### WHAT NEEDS TO BE DONE:
For every line in the data below that contains "minibinder", copy the line.

DATASET ENTRIES below:

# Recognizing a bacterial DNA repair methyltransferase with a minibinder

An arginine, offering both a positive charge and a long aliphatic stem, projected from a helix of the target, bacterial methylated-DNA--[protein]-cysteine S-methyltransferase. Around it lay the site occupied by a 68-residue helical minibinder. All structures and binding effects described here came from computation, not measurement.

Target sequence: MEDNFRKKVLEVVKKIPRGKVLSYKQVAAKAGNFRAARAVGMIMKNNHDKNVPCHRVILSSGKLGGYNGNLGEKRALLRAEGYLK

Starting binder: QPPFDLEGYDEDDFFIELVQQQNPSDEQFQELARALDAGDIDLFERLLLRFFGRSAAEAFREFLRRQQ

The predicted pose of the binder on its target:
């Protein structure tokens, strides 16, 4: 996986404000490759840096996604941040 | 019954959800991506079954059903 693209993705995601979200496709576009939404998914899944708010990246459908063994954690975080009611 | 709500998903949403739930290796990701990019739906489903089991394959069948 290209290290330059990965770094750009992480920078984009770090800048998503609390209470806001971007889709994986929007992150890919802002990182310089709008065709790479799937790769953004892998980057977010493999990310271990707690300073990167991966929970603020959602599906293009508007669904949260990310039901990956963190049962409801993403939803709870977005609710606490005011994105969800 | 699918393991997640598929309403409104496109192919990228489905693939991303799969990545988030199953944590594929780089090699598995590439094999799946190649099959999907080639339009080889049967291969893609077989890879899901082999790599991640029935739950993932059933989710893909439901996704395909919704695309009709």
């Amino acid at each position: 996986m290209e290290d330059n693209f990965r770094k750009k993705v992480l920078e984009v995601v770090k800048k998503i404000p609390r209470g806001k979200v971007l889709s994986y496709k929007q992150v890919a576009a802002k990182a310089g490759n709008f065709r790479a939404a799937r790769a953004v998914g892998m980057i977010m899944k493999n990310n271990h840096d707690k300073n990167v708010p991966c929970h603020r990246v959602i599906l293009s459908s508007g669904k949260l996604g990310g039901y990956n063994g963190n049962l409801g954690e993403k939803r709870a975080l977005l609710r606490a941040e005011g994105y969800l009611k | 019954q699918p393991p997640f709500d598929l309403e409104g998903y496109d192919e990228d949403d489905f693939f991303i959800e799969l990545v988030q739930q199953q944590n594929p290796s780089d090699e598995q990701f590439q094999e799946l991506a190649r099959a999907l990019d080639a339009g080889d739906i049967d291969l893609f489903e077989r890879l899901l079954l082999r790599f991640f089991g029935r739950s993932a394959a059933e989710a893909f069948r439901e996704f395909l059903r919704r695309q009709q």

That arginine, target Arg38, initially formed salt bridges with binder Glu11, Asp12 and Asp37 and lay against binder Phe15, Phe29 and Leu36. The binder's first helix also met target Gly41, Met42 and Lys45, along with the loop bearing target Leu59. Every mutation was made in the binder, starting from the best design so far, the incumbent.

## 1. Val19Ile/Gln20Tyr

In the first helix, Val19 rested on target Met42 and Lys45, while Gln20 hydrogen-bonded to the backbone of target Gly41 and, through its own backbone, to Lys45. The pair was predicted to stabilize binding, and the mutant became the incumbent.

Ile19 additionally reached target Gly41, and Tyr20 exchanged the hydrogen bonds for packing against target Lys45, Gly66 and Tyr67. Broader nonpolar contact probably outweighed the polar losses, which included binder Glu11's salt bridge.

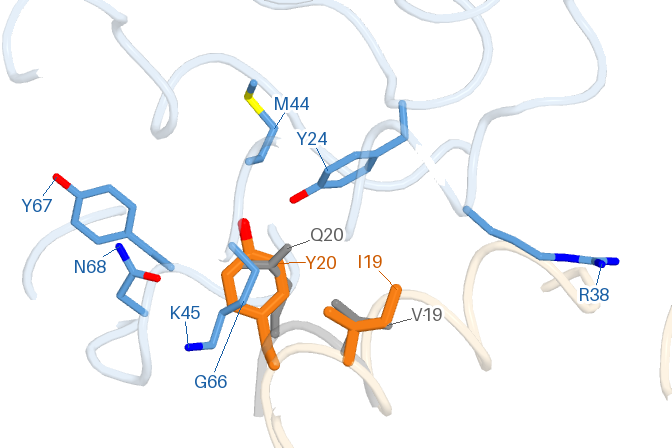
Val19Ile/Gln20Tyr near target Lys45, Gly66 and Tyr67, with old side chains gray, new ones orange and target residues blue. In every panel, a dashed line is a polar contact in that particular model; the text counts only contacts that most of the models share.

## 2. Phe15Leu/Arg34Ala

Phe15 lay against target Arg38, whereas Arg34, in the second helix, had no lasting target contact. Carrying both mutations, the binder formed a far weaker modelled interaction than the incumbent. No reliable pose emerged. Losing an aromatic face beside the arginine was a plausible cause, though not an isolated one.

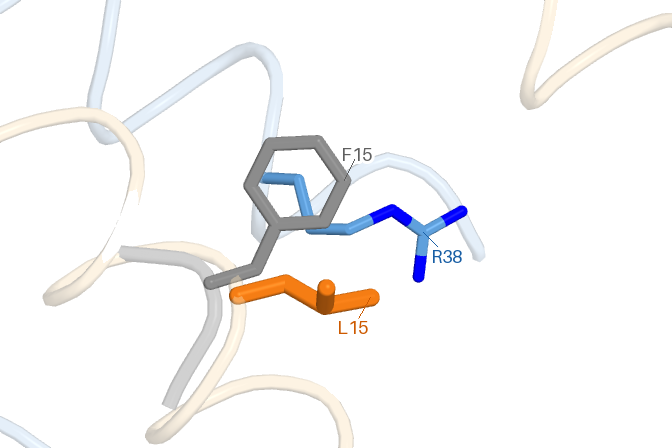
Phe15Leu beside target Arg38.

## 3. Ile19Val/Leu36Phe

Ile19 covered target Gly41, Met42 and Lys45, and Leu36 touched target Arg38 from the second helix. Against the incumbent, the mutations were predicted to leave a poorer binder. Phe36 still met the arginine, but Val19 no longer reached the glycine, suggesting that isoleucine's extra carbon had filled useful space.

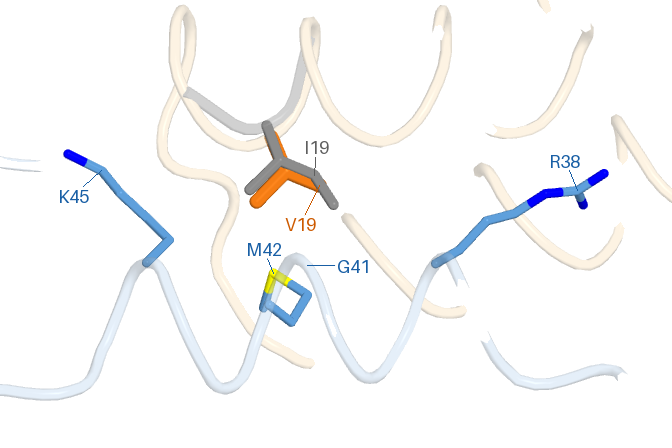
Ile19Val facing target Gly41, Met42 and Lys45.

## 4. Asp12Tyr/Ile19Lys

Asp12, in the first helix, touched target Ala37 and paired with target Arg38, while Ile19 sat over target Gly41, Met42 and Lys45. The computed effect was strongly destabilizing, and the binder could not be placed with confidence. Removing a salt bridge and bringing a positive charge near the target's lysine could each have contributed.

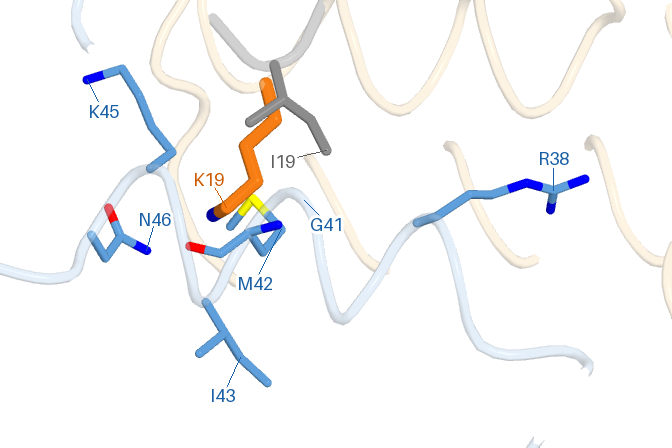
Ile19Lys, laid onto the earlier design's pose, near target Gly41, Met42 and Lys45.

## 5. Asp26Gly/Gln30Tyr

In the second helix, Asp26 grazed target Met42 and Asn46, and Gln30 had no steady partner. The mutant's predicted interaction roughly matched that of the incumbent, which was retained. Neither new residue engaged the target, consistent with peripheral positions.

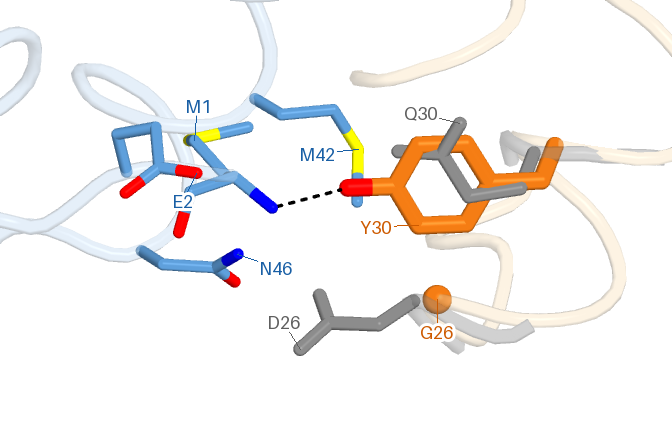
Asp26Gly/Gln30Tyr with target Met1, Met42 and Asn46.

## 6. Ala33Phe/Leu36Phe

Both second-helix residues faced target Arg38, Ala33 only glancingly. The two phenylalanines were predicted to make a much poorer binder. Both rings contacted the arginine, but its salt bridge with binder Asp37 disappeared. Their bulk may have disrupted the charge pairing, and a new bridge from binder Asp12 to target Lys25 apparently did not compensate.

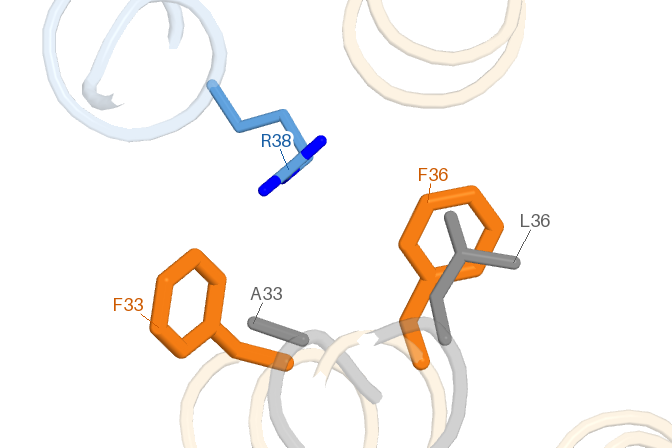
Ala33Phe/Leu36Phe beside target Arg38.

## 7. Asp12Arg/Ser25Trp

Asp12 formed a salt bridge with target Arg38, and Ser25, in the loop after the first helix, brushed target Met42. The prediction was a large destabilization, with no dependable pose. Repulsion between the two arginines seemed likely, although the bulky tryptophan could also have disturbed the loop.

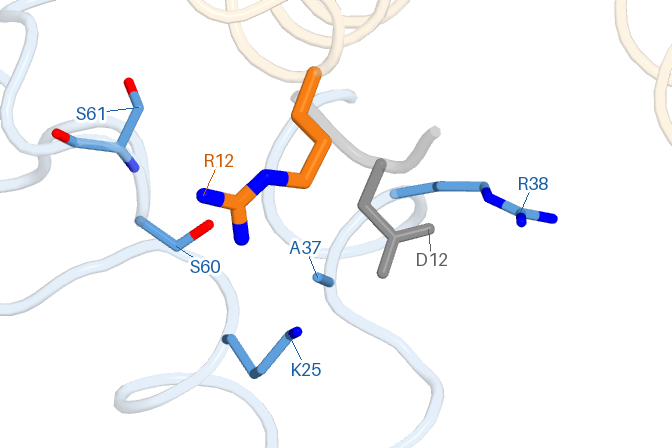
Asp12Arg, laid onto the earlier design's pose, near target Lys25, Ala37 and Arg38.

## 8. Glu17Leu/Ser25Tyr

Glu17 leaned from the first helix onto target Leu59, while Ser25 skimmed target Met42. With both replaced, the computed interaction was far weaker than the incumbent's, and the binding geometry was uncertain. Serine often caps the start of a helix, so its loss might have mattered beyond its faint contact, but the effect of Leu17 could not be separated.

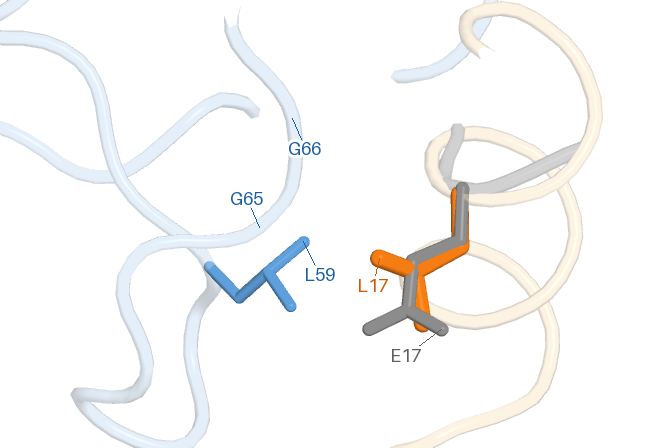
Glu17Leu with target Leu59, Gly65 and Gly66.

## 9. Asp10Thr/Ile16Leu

End of DATASET ENTRIES.

### EXERCISE SOLUTION:
# Recognizing a bacterial DNA repair methyltransferase with a minibinder
An arginine, offering both a positive charge and a long aliphatic stem, projected from a helix of the target, bacterial methylated-DNA--[protein]-cysteine S-methyltransferase. Around it lay the site occupied by a 68-residue helical minibinder. All structures and binding effects described here came from computation, not measurement.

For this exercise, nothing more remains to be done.